> _PROBLEM STATEMENT_:
Track down each line below containing the string "charge" and copy it.

(Entries taken from a collection)
· · · · ·

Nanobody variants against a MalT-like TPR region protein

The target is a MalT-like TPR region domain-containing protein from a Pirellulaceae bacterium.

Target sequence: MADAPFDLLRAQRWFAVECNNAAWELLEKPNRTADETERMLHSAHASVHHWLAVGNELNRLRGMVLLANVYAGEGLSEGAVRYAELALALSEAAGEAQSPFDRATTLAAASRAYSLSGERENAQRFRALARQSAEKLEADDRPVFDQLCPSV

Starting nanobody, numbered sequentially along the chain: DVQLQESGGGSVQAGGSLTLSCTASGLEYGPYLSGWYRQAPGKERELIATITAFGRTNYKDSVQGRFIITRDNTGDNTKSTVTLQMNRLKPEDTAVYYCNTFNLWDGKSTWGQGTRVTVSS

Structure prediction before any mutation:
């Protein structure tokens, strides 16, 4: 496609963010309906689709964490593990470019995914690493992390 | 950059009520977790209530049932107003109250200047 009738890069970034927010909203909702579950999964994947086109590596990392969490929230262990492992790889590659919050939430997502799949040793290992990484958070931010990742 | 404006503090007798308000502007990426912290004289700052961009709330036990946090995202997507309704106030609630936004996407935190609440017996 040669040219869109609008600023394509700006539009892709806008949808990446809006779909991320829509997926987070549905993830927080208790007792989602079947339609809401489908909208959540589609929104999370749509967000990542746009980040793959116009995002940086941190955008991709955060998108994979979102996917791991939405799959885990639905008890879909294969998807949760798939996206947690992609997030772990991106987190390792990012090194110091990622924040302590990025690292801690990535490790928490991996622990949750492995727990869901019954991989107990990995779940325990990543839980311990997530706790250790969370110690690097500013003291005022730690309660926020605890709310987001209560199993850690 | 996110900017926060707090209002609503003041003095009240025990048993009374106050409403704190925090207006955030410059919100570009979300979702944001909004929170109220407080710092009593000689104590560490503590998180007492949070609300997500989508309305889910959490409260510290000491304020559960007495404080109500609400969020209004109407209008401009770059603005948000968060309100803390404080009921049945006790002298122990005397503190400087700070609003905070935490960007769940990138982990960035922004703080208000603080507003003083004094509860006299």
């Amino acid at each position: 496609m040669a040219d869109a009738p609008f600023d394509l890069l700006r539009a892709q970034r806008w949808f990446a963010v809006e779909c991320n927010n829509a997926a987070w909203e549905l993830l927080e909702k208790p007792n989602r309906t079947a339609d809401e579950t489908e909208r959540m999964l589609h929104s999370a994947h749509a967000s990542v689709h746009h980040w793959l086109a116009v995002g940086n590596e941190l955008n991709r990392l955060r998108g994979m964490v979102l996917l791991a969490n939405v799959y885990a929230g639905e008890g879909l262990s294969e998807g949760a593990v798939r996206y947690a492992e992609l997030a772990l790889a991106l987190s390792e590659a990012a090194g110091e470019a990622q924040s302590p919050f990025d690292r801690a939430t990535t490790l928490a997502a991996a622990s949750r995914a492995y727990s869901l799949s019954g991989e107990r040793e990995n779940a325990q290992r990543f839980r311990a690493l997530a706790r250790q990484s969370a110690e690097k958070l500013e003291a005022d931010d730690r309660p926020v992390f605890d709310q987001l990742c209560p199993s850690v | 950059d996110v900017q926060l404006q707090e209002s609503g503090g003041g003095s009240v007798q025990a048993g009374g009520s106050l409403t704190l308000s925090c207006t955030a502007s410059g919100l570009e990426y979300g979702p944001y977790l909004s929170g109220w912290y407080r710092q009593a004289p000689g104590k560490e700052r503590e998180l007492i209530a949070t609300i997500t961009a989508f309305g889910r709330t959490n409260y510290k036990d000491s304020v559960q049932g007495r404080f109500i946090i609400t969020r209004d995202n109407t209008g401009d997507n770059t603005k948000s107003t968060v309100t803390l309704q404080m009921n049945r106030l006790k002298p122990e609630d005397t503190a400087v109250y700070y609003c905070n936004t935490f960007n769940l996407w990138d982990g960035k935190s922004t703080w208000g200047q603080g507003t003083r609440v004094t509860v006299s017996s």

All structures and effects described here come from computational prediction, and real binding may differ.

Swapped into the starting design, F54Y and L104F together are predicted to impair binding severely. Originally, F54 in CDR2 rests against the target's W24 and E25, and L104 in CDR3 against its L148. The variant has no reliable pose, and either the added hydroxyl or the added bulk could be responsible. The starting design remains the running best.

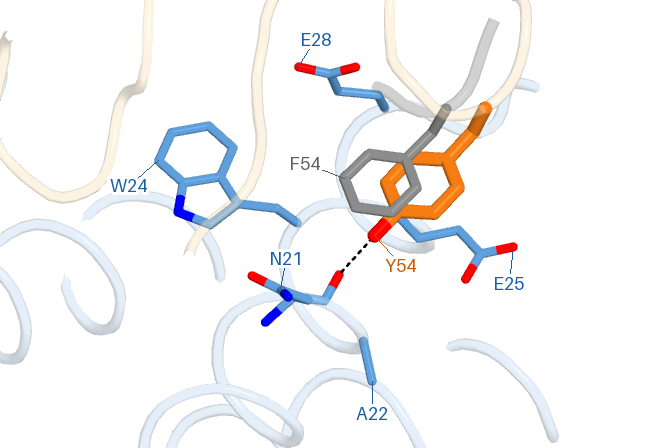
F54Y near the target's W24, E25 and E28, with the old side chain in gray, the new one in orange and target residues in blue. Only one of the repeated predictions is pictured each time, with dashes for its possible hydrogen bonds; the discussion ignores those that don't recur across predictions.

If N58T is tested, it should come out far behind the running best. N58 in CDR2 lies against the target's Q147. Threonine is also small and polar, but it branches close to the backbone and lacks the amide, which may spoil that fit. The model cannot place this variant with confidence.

· · · · ·

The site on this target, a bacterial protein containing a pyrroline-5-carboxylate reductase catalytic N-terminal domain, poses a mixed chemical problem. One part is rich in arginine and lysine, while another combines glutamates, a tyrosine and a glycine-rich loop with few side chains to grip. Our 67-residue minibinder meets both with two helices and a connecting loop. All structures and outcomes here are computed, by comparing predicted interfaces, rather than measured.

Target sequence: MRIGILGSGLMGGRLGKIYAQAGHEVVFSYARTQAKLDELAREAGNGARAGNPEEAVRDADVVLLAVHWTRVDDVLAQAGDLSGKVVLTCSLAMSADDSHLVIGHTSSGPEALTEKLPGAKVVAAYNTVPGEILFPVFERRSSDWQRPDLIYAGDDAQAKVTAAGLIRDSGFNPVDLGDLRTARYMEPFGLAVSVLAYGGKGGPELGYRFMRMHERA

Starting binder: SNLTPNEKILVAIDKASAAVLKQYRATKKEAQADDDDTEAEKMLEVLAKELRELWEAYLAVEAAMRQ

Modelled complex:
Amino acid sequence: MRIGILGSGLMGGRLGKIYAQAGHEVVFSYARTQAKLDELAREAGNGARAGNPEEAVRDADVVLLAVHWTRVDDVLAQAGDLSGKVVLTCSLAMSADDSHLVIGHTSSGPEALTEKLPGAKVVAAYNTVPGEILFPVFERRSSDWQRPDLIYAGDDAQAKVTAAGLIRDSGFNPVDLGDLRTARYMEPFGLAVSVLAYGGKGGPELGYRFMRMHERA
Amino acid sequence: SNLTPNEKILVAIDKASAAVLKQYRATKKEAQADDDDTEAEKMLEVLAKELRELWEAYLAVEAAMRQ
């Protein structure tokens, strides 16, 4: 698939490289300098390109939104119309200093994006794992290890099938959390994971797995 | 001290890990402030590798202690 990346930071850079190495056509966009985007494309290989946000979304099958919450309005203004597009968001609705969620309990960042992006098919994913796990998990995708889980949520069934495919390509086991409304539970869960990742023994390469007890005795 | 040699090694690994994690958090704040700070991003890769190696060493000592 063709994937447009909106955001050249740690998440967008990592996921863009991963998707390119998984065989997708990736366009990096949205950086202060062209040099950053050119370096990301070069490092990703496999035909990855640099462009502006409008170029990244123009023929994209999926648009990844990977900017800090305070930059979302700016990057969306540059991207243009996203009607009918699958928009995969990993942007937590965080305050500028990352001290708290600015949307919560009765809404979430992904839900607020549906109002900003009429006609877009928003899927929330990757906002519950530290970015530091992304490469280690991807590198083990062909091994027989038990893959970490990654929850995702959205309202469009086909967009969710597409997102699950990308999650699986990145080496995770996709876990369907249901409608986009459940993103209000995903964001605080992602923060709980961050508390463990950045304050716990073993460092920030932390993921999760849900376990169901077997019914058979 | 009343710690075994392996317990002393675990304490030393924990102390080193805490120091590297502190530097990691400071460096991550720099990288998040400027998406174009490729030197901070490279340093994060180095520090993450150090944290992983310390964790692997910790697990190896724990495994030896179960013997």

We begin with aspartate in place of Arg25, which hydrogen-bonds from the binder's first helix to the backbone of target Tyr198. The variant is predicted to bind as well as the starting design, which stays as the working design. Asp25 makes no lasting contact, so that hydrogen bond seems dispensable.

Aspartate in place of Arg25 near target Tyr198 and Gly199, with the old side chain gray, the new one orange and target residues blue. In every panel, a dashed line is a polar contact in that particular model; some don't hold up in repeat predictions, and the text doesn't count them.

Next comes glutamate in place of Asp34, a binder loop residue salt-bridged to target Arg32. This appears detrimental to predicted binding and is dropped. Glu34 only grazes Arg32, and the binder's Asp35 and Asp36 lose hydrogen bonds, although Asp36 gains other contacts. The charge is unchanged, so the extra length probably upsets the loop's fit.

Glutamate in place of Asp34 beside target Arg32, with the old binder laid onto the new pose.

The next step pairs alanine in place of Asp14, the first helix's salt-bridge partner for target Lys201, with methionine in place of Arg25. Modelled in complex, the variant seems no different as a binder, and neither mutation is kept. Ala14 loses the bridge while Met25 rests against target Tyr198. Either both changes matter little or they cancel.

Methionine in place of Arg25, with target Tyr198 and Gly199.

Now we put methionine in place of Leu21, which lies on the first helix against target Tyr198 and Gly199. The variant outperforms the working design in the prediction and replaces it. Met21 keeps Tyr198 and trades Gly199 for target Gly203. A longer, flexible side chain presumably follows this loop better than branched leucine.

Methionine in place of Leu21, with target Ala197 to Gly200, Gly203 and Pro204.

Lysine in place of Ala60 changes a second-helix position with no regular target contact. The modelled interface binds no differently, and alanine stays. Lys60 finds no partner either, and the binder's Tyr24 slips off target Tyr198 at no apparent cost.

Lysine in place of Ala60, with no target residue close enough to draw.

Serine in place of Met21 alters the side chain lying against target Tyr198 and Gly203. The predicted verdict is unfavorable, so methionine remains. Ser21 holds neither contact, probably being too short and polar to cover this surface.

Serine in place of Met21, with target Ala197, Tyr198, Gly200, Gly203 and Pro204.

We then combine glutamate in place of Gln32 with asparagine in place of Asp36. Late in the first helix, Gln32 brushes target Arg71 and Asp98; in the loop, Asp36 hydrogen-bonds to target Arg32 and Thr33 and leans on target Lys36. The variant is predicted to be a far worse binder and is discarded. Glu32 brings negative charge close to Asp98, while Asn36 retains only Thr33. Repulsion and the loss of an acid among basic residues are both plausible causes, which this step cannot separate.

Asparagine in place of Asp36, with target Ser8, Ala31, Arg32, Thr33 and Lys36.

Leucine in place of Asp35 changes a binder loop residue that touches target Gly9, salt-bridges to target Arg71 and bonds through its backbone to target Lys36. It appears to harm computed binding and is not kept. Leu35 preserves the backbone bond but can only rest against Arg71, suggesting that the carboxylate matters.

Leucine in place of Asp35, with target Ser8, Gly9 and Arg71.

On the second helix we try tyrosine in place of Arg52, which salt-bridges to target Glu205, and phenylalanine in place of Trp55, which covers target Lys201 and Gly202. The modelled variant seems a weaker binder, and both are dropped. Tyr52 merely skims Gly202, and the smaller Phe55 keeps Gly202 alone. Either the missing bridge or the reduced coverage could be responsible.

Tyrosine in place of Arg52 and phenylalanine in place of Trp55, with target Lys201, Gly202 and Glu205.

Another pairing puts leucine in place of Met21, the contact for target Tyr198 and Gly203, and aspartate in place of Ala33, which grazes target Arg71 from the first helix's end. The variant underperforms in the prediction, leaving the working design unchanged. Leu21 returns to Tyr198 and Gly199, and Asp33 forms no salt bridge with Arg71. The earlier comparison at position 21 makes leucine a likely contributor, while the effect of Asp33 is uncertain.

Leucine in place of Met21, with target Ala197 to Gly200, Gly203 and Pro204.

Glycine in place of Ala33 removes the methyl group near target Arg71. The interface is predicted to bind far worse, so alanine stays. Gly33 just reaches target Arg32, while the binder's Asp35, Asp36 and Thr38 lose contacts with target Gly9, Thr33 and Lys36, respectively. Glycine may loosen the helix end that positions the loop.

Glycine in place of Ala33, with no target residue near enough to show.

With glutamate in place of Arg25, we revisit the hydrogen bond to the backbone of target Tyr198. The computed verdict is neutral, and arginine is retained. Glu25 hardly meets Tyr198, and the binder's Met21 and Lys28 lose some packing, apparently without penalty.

· · · · ·

> _WRITTEN RESPONSE_:
Next comes glutamate in place of Asp34, a binder loop residue salt-bridged to target Arg32. This appears detrimental to predicted binding and is dropped. Glu34 only grazes Arg32, and the binder's Asp35 and Asp36 lose hydrogen bonds, although Asp36 gains other contacts. The charge is unchanged, so the extra length probably upsets the loop's fit.
We then combine glutamate in place of Gln32 with asparagine in place of Asp36. Late in the first helix, Gln32 brushes target Arg71 and Asp98; in the loop, Asp36 hydrogen-bonds to target Arg32 and Thr33 and leans on target Lys36. The variant is predicted to be a far worse binder and is discarded. Glu32 brings negative charge close to Asp98, while Asn36 retains only Thr33. Repulsion and the loss of an acid among basic residues are both plausible causes, which this step cannot separate.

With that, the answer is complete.